EXERCISE OBJECTIVE: Go through the records below and copy out every line holding "residues".

INPUT DATA:
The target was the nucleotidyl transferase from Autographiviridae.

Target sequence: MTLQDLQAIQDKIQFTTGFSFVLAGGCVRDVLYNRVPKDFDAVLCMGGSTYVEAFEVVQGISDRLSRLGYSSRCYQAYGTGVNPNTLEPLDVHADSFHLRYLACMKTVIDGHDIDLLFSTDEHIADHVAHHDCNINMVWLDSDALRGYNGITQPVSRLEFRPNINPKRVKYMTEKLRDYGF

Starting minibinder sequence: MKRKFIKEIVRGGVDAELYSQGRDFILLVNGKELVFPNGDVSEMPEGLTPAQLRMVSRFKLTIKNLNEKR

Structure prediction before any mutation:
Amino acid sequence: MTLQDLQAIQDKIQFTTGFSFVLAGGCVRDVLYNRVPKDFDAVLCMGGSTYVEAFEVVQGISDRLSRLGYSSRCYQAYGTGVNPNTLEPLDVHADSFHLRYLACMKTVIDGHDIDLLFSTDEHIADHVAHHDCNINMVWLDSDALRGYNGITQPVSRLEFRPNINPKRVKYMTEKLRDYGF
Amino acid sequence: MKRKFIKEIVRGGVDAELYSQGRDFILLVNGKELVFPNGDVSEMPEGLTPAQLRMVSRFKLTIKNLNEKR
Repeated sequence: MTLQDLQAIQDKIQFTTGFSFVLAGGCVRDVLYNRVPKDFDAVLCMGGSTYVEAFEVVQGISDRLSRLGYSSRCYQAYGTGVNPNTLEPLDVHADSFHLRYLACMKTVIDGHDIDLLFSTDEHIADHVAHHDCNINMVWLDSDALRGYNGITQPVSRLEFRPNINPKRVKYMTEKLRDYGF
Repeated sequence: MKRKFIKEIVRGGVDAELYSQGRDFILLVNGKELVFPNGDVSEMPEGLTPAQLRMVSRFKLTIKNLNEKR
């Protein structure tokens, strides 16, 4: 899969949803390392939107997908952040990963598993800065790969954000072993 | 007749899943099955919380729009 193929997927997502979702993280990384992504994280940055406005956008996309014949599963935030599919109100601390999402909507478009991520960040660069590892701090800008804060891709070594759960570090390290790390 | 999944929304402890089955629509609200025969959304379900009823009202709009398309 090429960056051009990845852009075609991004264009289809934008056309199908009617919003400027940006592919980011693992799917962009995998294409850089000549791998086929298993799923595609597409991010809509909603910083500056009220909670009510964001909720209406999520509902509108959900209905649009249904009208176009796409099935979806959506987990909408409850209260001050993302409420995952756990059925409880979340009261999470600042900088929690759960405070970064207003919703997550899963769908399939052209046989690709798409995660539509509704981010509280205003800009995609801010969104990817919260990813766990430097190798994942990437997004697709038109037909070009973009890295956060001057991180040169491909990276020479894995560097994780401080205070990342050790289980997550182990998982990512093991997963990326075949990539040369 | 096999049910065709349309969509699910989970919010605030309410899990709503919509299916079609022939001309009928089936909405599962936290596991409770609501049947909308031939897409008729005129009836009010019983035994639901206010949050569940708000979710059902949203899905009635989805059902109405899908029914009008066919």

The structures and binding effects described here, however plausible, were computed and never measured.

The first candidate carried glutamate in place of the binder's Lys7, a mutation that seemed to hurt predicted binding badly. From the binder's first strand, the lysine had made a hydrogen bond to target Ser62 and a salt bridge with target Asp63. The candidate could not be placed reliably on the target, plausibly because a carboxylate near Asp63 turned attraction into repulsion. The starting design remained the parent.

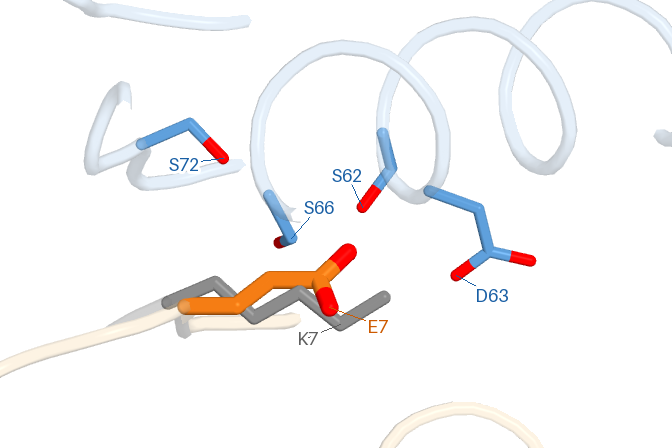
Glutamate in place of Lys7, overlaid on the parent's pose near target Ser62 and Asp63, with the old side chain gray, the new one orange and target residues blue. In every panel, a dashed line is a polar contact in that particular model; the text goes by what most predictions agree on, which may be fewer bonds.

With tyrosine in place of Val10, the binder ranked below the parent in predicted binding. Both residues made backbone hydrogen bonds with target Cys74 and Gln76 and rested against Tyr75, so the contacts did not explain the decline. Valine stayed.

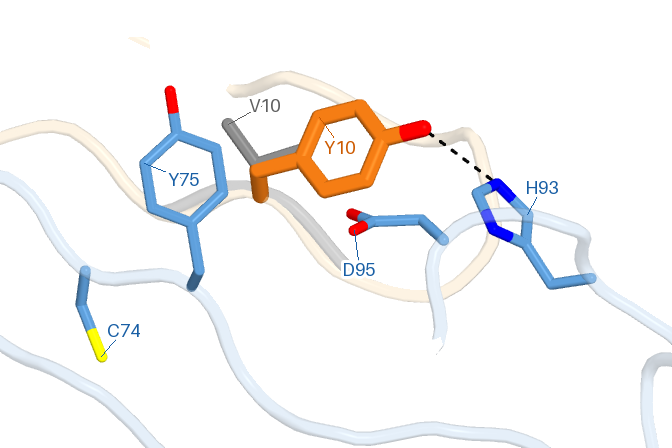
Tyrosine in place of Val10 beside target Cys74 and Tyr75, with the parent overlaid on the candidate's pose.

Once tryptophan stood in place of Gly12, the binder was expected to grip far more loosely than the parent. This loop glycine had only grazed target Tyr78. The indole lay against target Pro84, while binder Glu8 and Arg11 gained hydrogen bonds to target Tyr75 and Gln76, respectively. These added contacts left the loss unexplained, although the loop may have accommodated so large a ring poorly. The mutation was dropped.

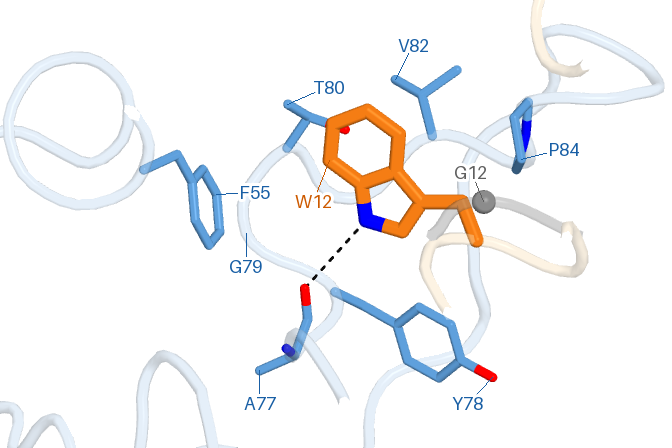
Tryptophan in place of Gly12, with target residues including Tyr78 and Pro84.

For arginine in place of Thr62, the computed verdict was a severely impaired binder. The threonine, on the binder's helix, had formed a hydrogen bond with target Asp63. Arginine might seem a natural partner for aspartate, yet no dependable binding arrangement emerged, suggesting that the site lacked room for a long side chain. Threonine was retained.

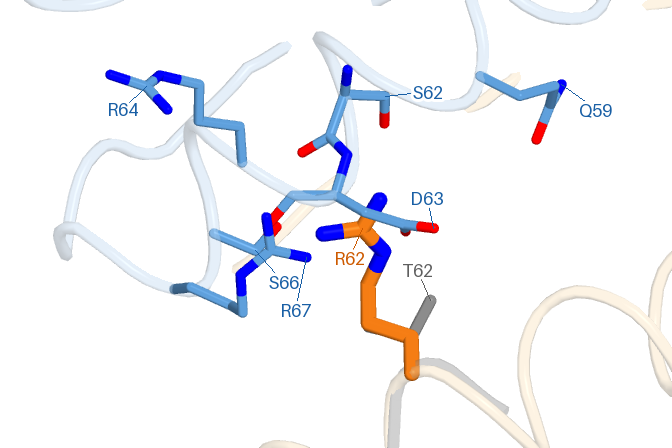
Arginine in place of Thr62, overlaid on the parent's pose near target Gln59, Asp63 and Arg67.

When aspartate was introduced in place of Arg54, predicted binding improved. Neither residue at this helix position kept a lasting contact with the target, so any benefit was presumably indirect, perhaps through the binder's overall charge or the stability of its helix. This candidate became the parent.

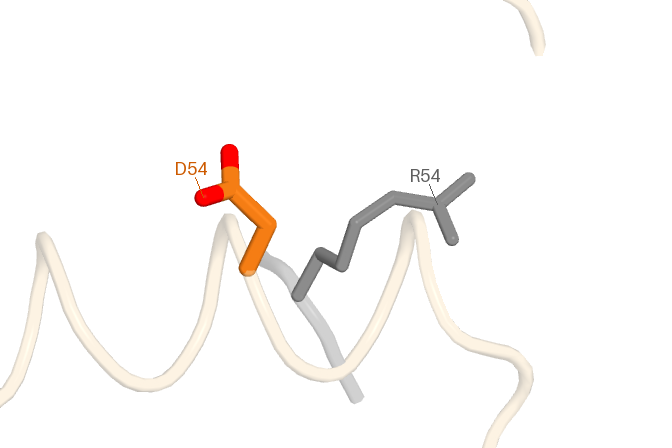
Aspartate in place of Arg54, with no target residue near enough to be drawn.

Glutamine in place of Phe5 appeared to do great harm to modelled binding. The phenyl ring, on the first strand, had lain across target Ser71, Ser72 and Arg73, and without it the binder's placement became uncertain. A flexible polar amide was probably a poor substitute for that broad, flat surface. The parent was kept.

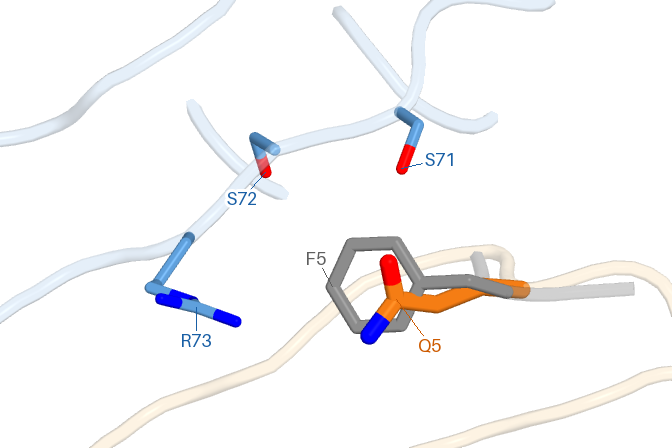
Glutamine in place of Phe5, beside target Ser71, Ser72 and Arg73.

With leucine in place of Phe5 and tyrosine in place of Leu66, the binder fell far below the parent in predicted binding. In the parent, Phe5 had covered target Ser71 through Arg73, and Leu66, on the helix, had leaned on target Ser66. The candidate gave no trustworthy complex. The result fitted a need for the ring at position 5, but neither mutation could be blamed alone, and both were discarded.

ANSWER:
Glutamate in place of Lys7, overlaid on the parent's pose near target Ser62 and Asp63, with the old side chain gray, the new one orange and target residues blue. In every panel, a dashed line is a polar contact in that particular model; the text goes by what most predictions agree on, which may be fewer bonds.
With tyrosine in place of Val10, the binder ranked below the parent in predicted binding. Both residues made backbone hydrogen bonds with target Cys74 and Gln76 and rested against Tyr75, so the contacts did not explain the decline. Valine stayed.
Tryptophan in place of Gly12, with target residues including Tyr78 and Pro84.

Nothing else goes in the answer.